Marta Rizzi is an expert in human B-cell lymphocyte development, activation both in physiological and disease context. B lymphocytes are an essential component of adaptive immunity; they produce antibodies but can also present antigens to T cells and contribute to inflammation by secreting cytokines. Disturbed B-cell function can contribute to disease in different ways. When tolerance is broken, B cells produce autoantibodies that can result in autoimmunity. A defect in early B-cell development can lead to immunodeficiency. A defect in the interaction with T cells can result in immune dysregulation.
"My research focuses on the mechanisms that drive B cell development and maintenance of B cell tolerance," explains Marta Rizzi, "thereby, we aim to identify new biomarkers and molecular targets to modulate B cell function in B-cell-mediated diseases."
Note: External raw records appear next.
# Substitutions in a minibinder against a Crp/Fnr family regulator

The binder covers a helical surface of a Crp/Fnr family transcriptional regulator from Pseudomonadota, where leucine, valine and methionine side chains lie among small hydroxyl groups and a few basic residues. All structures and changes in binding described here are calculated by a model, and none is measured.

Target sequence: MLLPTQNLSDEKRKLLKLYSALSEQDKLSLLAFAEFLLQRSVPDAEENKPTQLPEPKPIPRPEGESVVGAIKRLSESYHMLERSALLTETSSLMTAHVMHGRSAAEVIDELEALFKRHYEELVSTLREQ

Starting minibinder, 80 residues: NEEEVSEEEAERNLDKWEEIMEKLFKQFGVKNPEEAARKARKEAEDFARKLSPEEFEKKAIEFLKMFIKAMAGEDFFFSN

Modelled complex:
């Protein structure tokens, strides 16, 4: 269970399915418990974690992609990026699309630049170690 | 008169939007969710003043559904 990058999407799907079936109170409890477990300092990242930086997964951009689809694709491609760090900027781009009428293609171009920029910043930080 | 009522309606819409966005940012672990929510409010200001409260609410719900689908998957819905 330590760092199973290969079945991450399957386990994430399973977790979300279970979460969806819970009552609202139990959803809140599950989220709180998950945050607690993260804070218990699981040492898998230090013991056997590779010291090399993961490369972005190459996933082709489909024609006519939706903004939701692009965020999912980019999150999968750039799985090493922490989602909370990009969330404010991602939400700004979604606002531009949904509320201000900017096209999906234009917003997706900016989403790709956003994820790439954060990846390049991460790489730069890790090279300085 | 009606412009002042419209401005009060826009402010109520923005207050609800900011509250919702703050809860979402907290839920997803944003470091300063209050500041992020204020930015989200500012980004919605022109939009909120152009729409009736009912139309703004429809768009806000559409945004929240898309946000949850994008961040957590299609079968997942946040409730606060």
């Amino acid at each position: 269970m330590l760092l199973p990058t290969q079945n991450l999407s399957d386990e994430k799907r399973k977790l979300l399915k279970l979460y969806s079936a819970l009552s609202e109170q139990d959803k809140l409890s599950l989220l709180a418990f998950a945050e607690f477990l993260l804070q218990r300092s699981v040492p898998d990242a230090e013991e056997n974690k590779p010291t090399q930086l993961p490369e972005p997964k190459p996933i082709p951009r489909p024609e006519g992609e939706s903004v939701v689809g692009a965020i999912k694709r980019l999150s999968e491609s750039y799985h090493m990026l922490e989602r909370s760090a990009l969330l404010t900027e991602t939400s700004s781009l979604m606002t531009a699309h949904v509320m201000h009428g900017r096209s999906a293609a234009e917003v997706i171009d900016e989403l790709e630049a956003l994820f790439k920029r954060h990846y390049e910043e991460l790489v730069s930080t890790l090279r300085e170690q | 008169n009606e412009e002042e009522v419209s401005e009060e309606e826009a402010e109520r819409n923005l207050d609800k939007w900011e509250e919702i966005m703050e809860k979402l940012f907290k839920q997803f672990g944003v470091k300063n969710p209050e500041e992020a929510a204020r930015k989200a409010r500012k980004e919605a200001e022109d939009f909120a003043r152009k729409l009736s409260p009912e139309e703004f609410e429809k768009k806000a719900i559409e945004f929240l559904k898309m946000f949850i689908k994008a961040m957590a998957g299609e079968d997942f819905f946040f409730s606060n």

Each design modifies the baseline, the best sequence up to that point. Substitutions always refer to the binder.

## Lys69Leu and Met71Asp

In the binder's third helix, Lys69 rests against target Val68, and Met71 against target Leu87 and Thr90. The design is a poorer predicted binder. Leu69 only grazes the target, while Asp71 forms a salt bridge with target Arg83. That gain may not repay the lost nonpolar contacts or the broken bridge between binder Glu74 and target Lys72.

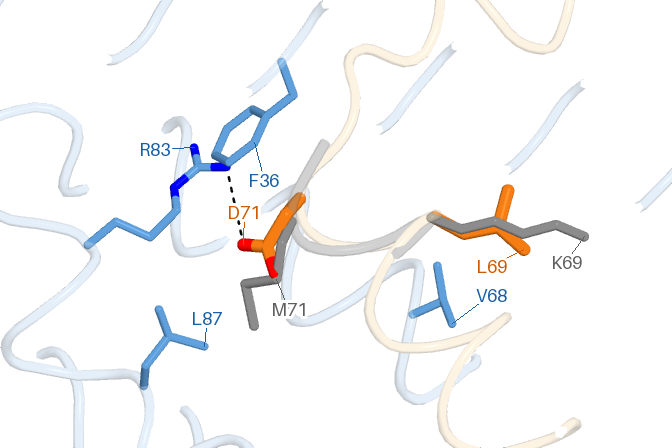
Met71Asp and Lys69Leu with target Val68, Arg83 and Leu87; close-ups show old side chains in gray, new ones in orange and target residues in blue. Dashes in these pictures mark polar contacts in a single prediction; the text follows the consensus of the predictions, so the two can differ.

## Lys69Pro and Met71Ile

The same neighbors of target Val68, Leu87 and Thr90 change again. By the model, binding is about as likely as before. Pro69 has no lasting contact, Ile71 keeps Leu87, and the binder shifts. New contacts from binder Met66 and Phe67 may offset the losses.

To this end, Rizzi and her team have developed innovative in vitro modelling tools that allow them to study the dynamics of human B-cell behaviour. By combining high-end in vitro models with high-throughput technologies, they are working to unravel regulatory circuits in B cells, as well as to identify the specific contribution of B cells to autoimmune diseases or to immunodeficiencies caused by specific genetic defects. "Importantly, we will study the effects of targeted therapies used to modulate the immune system on B cells to predict potential side effects or explain their mechanisms of action."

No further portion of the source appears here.